Excerpts from a dataset:
# # # # # # #

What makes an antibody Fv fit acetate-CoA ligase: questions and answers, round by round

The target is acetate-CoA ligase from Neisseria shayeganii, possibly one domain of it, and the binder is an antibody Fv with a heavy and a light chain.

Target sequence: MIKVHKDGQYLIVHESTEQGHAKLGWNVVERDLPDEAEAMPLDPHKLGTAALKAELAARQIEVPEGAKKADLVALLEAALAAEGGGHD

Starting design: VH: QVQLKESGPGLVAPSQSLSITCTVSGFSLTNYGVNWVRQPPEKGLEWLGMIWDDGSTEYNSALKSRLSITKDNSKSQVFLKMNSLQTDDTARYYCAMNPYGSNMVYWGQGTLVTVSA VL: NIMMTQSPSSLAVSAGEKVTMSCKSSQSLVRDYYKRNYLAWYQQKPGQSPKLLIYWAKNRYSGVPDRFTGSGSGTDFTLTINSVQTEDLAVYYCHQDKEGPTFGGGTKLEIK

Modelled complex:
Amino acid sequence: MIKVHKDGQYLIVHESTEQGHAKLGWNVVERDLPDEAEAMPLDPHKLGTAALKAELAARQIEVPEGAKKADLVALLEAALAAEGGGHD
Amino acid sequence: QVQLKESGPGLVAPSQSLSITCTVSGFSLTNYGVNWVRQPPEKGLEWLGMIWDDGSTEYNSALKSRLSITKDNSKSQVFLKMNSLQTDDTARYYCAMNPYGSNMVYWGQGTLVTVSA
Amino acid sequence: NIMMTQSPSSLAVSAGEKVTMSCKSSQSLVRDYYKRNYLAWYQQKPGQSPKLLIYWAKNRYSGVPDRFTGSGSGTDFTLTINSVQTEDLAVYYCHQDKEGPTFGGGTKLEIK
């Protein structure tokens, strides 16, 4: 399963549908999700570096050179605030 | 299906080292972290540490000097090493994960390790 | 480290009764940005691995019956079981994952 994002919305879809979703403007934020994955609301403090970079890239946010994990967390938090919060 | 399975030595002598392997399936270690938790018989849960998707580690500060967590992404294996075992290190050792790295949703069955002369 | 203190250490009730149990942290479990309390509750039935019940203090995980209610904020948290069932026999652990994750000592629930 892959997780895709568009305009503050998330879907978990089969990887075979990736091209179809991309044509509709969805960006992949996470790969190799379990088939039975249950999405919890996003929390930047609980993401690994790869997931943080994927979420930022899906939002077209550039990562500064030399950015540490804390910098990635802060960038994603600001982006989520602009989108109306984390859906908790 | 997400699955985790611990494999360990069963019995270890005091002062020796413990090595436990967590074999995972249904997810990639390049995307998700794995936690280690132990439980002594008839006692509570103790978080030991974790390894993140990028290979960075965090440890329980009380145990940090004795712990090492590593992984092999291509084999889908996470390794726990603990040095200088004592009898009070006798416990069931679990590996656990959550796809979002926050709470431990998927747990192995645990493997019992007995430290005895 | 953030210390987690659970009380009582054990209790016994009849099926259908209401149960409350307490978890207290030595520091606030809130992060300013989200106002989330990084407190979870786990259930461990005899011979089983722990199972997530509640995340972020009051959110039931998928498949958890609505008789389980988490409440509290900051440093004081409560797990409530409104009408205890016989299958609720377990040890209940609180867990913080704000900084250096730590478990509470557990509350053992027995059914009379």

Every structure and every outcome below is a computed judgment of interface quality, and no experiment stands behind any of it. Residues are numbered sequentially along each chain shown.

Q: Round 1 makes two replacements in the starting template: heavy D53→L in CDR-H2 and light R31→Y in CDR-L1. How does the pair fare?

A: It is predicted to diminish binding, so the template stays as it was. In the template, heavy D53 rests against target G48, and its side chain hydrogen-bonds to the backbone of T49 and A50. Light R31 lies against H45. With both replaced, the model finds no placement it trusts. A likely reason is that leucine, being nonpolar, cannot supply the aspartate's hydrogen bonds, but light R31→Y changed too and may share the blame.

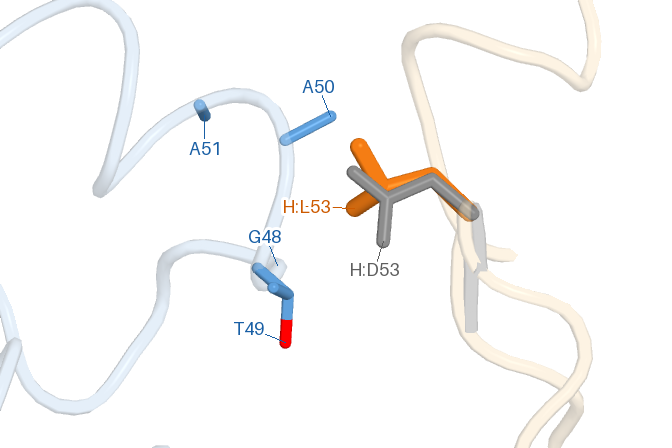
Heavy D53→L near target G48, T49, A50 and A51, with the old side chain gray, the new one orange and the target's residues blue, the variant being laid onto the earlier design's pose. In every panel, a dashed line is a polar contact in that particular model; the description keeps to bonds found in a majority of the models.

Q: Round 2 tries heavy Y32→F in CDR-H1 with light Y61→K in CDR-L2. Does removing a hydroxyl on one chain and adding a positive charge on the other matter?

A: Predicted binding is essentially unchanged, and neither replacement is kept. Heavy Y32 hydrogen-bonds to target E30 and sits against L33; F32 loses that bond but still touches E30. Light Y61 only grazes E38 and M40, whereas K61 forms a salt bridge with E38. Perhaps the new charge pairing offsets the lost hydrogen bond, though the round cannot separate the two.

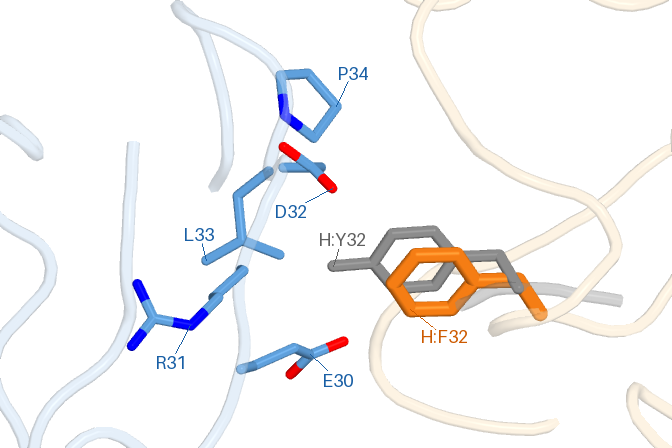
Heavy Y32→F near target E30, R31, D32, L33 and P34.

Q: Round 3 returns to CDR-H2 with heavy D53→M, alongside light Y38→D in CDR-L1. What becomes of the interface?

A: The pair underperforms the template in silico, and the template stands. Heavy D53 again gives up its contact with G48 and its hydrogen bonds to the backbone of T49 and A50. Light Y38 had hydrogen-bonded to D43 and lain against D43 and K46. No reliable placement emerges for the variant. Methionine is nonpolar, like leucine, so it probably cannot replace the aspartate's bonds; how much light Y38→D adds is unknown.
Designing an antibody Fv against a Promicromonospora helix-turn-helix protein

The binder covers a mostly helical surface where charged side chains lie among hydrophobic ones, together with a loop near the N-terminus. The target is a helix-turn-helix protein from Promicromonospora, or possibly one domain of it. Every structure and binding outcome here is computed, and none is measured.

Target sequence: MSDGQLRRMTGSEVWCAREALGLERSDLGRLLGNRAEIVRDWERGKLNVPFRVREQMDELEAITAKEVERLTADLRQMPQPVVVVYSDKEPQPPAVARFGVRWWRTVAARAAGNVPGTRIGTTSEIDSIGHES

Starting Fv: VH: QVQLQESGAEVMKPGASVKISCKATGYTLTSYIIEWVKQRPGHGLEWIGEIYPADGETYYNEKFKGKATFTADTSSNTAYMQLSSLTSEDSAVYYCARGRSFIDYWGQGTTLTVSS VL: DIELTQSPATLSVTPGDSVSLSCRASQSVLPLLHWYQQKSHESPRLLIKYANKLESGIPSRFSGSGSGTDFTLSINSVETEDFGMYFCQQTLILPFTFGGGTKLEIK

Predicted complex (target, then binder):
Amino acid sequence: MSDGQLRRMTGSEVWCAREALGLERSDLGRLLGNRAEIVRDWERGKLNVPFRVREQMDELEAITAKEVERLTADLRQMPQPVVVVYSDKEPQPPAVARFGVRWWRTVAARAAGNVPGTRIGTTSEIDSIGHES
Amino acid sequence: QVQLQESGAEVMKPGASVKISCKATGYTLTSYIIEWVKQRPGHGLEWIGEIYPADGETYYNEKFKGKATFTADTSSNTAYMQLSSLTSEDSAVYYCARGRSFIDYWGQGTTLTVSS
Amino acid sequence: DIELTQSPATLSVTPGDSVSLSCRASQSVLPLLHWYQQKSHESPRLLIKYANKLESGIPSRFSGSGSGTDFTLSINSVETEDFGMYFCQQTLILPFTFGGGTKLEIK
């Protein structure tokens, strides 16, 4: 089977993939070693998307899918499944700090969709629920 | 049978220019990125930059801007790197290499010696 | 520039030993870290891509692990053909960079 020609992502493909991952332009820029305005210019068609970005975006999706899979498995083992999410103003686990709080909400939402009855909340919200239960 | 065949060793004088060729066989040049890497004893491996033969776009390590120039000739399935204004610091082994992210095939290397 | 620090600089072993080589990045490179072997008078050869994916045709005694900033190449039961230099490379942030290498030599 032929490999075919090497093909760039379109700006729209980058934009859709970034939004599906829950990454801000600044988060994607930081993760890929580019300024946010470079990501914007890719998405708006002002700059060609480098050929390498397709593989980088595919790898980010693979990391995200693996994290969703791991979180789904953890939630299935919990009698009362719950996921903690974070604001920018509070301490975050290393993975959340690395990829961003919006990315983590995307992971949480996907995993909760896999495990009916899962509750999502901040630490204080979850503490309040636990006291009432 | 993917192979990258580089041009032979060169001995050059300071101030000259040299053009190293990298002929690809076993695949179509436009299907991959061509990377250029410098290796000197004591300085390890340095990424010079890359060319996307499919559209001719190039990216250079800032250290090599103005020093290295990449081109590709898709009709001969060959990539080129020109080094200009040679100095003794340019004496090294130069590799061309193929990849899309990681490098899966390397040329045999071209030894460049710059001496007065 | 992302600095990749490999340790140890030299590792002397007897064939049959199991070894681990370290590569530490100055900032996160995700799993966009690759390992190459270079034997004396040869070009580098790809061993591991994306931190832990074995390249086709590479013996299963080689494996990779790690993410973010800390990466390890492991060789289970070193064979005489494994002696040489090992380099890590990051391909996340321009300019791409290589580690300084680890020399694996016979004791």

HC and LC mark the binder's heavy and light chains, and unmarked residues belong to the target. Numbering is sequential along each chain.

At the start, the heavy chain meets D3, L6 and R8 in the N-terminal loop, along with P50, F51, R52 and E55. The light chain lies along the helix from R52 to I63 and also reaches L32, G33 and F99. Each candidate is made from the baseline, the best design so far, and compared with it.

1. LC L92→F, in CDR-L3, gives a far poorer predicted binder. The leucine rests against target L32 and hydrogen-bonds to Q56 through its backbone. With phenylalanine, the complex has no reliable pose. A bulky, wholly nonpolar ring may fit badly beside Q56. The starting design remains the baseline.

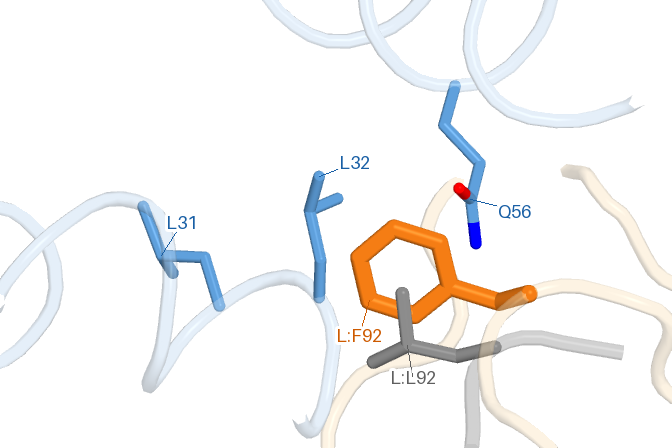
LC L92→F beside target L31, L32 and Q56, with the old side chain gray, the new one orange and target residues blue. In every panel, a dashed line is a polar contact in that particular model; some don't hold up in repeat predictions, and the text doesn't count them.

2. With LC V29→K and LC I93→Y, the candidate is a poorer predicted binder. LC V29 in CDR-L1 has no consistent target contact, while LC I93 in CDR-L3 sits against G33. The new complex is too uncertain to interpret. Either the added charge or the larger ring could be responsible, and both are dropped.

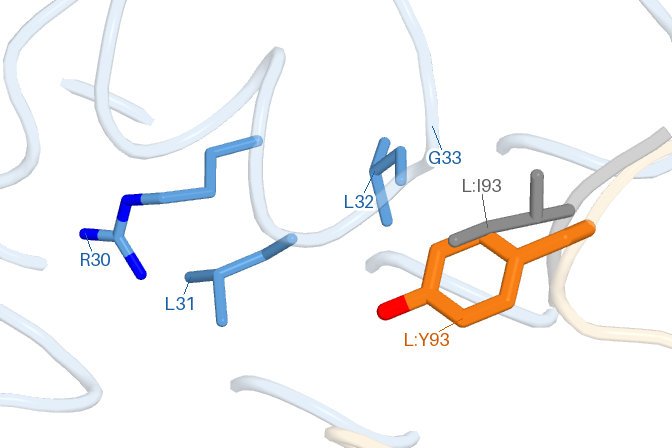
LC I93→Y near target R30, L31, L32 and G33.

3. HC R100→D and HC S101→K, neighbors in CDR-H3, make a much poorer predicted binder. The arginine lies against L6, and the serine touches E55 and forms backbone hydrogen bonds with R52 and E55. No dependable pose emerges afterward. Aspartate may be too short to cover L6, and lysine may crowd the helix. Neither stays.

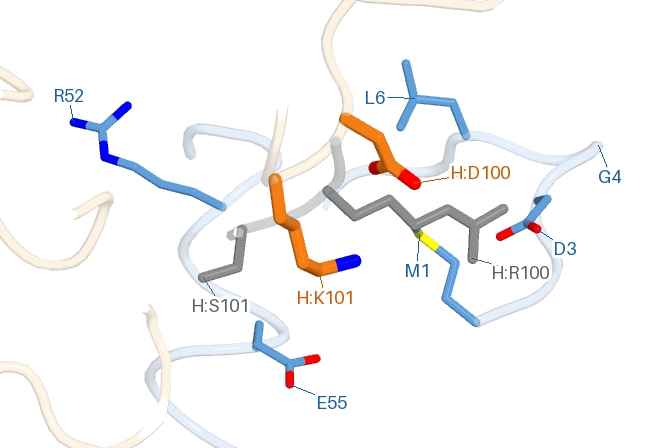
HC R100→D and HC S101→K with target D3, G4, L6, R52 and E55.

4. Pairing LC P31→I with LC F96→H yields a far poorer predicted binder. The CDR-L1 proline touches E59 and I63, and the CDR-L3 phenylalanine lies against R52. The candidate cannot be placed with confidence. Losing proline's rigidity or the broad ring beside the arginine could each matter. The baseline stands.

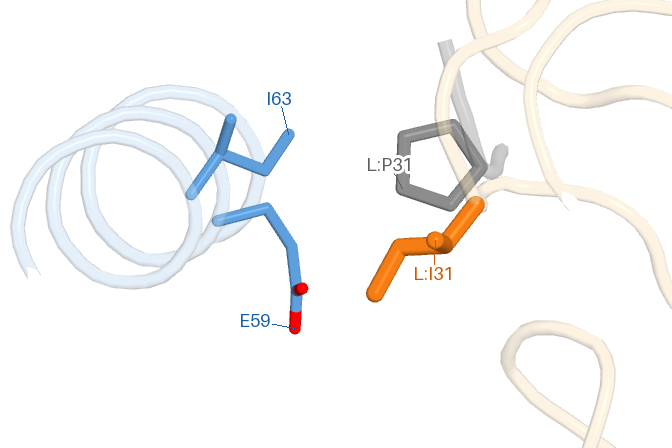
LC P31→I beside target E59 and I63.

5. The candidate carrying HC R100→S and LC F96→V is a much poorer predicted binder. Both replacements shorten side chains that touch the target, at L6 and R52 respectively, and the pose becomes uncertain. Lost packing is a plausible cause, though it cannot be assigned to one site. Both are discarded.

# # # # # # #

Problem statement:
All lines above with the word "domain" need to be reported.

Response:
The target is acetate-CoA ligase from Neisseria shayeganii, possibly one domain of it, and the binder is an antibody Fv with a heavy and a light chain.
The binder covers a mostly helical surface where charged side chains lie among hydrophobic ones, together with a loop near the N-terminus. The target is a helix-turn-helix protein from Promicromonospora, or possibly one domain of it. Every structure and binding outcome here is computed, and none is measured.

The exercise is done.